§ **TASK ITEM**:
Scan the data below. Pull out each line where "tyrosine" occurs.
━━ DATA PROVIDED ━━
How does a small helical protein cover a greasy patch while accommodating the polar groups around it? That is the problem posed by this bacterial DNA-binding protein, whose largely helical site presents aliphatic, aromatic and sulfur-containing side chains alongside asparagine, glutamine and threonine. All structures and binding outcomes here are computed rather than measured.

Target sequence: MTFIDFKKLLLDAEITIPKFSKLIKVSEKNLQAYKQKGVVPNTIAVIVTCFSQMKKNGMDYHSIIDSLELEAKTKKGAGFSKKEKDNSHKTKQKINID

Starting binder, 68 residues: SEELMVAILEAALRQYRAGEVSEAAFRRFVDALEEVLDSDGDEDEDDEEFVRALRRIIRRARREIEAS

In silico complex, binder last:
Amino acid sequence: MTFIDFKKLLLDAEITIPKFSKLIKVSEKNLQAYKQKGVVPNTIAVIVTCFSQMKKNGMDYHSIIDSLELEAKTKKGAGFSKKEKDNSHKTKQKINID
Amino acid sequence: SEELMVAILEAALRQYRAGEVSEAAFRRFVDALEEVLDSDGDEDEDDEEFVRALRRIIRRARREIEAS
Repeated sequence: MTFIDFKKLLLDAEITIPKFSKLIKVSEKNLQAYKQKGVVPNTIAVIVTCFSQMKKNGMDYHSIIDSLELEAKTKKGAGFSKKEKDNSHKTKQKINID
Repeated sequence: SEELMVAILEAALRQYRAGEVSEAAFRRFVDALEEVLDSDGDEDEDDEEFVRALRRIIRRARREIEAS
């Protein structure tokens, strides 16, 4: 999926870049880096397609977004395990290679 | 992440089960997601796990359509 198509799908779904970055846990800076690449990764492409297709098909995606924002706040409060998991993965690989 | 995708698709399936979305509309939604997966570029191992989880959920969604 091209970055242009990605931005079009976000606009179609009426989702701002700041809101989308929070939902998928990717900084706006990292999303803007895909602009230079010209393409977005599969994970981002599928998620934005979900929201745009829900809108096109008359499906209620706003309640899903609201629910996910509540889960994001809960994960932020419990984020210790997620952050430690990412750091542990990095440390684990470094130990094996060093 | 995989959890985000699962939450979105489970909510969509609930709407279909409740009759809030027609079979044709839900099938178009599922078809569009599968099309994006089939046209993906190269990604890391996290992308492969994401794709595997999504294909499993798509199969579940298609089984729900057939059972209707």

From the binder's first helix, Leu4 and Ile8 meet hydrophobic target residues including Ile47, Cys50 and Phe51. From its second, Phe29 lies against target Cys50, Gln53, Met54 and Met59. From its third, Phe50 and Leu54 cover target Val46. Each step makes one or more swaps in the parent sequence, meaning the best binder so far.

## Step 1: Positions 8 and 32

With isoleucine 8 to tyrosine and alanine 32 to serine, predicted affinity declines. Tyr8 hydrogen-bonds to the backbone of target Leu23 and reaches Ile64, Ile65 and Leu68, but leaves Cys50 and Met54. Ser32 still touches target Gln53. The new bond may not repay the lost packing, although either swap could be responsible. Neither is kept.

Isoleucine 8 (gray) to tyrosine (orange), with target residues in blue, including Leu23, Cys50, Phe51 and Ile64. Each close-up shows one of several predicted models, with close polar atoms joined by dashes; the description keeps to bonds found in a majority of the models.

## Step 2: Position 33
━━━
§ **ANSWER TO THIS EXERCISE**:
With isoleucine 8 to tyrosine and alanine 32 to serine, predicted affinity declines. Tyr8 hydrogen-bonds to the backbone of target Leu23 and reaches Ile64, Ile65 and Leu68, but leaves Cys50 and Met54. Ser32 still touches target Gln53. The new bond may not repay the lost packing, although either swap could be responsible. Neither is kept.
Isoleucine 8 (gray) to tyrosine (orange), with target residues in blue, including Leu23, Cys50, Phe51 and Ile64. Each close-up shows one of several predicted models, with close polar atoms joined by dashes; the description keeps to bonds found in a majority of the models.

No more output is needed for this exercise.